Universidade do Futebol – Até que ponto uma conquista desportiva com a participação de cidadãos negros contribui para o desenvolvimento da consciência social como um todo no país?

Lilia Schwarcz – Penso que pode ocorrer até o contrário. O que vem acontecendo durante muito tempo é a ideia de que havia uma democracia racial, pois os negros faziam parte da música e do futebol brasileiro.

A existência de padrões culturais mestiçados não é uma explicação para a existência de discriminação racial.

Você não via negros ocupando lugar de destaques nas empresas. No Império mais do que no começo da República.

A situação começa a mudar, mas não creio que seja um elemento para a conscientização – esta vem de um movimento mais amplo e mais global.

Universidade do Futebol – Em 2009, pelo Flamengo, o Andrade foi o primeiro treinador negro a conquistar o Campeonato Brasileiro da primeira divisão. Pouco tempo depois, acabou sendo demitido. Por que o título de um dos clubes mais populares do país, comandado por um negro, não teve reflexos históricos diretos e imediatos?

Lilia Schwarcz – Eu vejo o futebol como uma expressão da sociedade como um todo. Eventualmente até um pouco menos rigorosa, por conta de não haver uma discriminação em relação à entrada de negros nas equipes de futebol. Esses jogadores, pela sua qualidade de jogo, conseguem alcançar determinados grupos.

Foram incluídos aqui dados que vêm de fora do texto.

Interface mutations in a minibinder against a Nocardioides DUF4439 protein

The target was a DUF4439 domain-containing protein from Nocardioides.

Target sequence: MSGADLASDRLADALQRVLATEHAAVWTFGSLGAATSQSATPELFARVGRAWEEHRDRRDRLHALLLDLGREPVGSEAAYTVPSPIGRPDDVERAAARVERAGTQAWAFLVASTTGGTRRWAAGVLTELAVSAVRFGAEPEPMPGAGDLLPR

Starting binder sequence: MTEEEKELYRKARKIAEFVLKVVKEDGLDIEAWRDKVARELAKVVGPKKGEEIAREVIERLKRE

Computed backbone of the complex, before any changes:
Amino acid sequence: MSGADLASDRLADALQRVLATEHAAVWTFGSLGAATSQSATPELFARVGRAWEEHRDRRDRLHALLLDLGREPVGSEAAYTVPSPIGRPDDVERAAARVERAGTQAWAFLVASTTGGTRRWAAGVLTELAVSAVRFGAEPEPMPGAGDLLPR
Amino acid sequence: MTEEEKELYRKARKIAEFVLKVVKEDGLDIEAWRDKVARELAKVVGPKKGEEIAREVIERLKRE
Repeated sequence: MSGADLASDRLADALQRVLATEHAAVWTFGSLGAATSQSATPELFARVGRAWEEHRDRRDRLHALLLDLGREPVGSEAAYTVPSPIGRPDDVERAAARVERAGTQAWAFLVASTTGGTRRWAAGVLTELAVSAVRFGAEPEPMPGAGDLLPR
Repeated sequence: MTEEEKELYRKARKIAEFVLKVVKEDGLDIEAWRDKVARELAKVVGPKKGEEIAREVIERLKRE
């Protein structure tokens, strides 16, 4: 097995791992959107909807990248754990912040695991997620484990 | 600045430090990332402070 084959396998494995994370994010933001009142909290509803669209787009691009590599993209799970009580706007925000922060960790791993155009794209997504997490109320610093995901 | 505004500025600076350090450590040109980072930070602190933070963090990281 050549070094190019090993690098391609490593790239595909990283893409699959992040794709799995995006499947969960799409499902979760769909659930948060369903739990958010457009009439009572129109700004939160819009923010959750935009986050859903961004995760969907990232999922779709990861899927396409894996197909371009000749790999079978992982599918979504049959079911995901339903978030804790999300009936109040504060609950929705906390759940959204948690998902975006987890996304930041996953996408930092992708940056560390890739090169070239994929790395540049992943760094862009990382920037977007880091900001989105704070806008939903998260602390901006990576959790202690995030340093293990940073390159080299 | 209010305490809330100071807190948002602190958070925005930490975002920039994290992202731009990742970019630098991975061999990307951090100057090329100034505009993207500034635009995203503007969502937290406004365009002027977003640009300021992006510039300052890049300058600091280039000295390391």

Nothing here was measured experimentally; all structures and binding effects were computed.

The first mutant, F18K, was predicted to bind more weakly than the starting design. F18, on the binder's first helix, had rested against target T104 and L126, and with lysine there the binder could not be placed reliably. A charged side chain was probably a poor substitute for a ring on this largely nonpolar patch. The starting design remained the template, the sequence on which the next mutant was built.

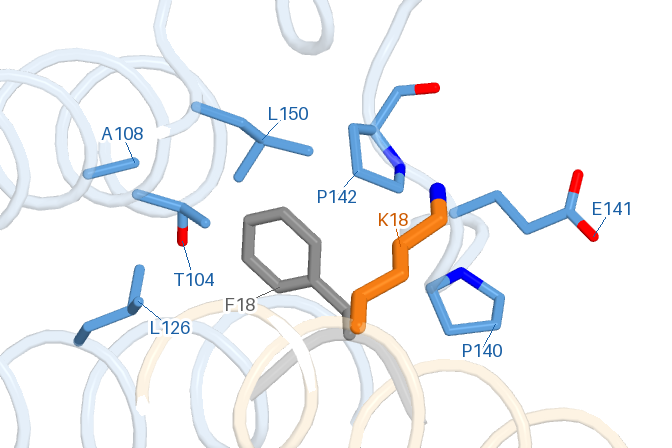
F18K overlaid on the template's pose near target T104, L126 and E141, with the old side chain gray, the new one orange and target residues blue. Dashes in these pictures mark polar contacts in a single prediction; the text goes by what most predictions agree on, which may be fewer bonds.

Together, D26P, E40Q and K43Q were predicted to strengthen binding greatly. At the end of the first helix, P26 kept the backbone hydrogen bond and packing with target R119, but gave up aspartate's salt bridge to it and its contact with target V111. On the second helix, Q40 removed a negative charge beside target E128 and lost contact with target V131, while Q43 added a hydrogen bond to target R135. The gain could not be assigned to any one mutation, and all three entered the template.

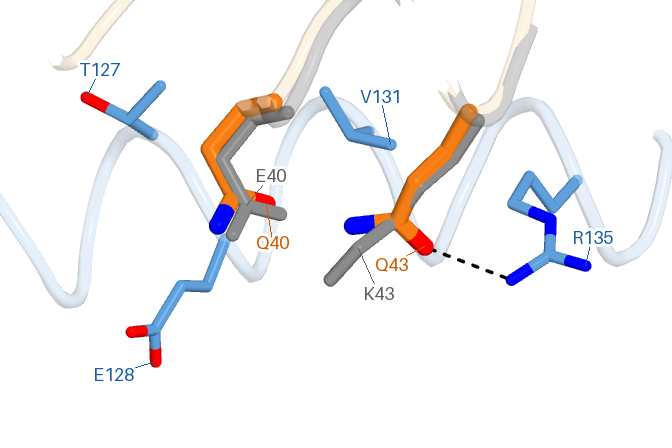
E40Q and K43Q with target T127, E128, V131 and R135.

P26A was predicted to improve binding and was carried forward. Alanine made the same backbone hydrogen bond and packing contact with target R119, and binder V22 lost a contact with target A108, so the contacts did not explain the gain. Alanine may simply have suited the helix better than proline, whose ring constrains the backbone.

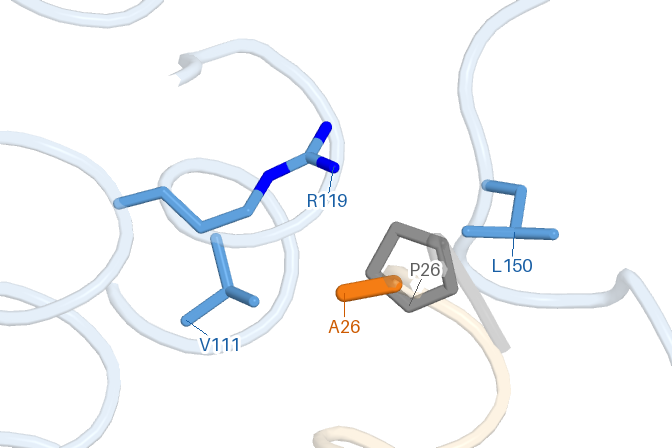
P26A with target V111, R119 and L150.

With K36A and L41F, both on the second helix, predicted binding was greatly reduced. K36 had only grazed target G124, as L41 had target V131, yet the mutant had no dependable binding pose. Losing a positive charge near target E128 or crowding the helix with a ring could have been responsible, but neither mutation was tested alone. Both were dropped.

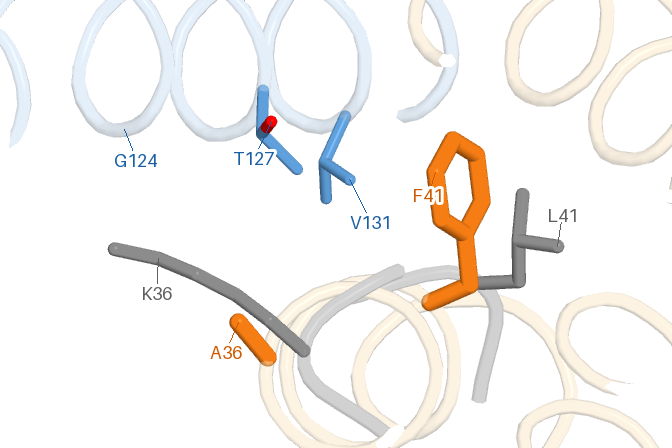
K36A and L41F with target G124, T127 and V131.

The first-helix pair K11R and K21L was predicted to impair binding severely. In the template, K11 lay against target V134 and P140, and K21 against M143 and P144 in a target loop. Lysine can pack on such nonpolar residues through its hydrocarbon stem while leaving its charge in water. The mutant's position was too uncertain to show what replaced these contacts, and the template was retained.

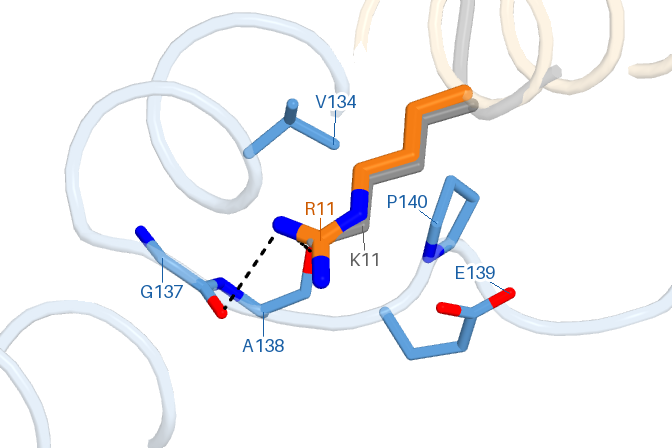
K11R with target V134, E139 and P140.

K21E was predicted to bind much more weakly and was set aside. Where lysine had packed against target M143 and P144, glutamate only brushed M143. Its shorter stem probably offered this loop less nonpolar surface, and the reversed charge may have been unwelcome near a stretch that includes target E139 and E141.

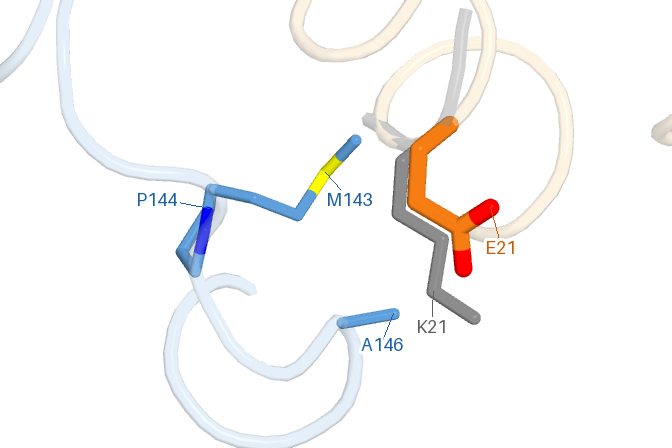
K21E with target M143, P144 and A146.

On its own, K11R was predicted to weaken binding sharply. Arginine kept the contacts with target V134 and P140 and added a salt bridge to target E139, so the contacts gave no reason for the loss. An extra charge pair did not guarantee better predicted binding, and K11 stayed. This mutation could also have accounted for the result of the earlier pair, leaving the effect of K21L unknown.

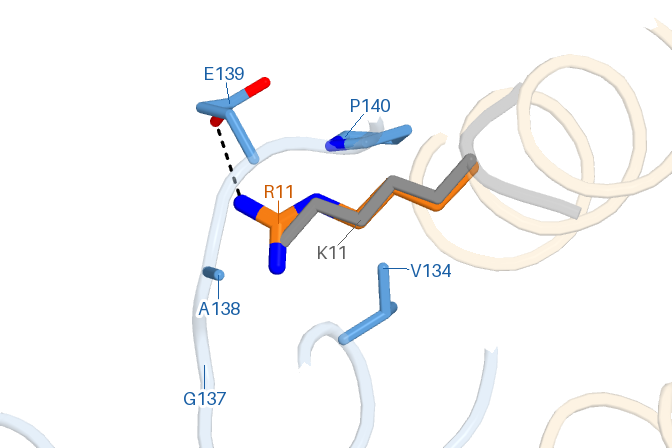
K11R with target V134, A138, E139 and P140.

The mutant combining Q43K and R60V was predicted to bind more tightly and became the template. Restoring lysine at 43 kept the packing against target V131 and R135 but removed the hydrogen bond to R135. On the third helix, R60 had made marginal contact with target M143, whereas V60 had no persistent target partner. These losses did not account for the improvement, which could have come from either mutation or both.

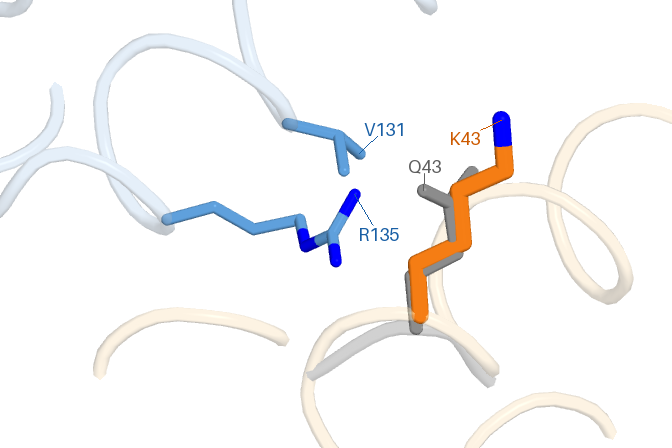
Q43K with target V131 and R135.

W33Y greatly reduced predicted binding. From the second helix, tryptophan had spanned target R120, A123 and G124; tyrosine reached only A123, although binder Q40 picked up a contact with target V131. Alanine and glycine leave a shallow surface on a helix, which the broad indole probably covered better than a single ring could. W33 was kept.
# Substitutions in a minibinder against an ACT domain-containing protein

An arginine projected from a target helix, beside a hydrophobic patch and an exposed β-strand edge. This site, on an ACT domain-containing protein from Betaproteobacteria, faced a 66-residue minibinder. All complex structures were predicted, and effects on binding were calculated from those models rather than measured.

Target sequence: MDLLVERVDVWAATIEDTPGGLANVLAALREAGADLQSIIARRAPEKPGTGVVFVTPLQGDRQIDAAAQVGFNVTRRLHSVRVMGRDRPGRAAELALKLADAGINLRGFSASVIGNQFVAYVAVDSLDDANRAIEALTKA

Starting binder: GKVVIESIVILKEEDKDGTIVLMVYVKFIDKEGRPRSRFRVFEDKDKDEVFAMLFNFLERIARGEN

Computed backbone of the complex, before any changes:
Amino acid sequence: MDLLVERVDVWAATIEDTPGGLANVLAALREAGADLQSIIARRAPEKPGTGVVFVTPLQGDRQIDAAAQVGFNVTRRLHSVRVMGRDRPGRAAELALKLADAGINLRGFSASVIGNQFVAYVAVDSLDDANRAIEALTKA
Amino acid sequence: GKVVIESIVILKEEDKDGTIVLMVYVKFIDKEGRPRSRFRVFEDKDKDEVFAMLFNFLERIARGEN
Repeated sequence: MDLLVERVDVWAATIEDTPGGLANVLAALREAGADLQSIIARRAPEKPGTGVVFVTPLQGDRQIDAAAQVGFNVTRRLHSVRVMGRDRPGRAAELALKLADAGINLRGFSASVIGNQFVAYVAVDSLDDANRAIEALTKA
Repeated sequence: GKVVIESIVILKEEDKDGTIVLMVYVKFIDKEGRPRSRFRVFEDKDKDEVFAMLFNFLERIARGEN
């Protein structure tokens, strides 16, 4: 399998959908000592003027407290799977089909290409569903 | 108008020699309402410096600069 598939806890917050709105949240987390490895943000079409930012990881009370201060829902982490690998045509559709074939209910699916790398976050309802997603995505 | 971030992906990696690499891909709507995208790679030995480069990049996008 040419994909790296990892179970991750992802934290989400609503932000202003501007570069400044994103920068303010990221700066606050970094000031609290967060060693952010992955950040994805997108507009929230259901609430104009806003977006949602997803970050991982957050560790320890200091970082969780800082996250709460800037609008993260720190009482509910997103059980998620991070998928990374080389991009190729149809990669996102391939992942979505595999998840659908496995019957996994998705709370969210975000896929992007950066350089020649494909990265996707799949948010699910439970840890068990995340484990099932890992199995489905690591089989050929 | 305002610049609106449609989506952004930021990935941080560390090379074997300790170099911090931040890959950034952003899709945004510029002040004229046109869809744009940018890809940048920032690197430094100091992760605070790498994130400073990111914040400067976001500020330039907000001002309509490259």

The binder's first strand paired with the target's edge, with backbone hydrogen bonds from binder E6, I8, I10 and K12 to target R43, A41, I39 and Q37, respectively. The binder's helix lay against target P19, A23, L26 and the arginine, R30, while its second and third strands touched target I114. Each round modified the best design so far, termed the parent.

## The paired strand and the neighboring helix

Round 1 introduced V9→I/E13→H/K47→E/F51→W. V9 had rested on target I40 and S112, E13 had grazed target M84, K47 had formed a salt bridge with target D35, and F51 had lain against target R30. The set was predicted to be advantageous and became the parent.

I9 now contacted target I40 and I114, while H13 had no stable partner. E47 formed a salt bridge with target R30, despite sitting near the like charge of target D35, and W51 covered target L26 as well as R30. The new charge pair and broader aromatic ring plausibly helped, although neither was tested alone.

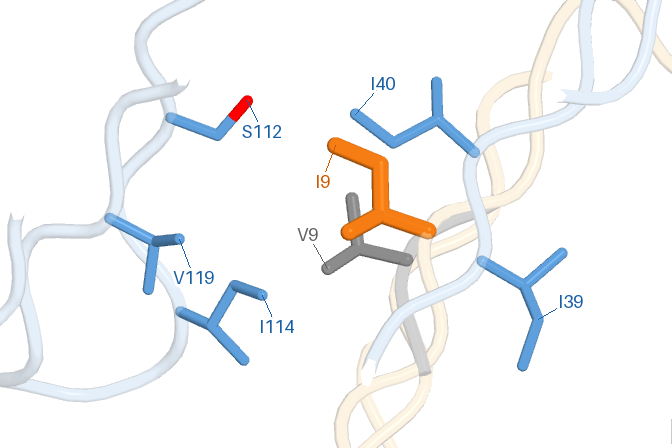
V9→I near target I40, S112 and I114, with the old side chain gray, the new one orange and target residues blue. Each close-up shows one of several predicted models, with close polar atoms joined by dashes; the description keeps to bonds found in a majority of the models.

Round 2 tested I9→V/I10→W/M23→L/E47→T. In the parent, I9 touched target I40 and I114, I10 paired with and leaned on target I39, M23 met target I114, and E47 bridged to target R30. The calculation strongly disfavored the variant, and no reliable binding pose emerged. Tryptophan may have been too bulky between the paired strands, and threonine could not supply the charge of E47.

Florestan Fernandes dizia que carregamos o mito da democracia. E este mito, de alguma maneira, poderia acabar atuando no sentido contrário à conscientização. Inclusive fazendo com que a população negra acreditasse nesta falsa questão.

Não que não tenhamos padrões de convivência social, racial e étnico. É importante destacar que isso não elimina a discriminação nos espaços sociais, do trabalho, uma discriminação regional, de natalidade, mortandade, etc. A questão continua imperante.



Andrade, o primeiro treinador negro a se sagrar campeão na história do Campeonato Brasileiro: "transferência" do reconhecimento para a sociedade como um todo inexistiu
 

Universidade do Futebol – A maneira de falar na terceira pessoa e o distanciamento em relação à luta racial direta foram fatores que contribuíram para que o Pelé se destacasse no futebol em nível mundial?

Lilia Schwarcz – Eu acho que ele mais uma vez é a expressão desta sociedade. O Pelé enriqueceu, “ficou mais branco”, e não se sentia negro. E não se pode cobrar uma pessoa nesse sentido. Ele não se definia como negro.

Essa mudança de posição do Pelé, que tem “ficado mais negro”, tem a ver com a mudança na sociedade brasileira, que está dando mais espaço para essa discussão, como a ocorrida no Museu do Futebol.

Essa questão fica legítima na fala de um rapaz que participou do debate e estava na platéia. Ele disse que era muito ruim ser negro e agora revelava ser bacana. É uma mudança na sociedade.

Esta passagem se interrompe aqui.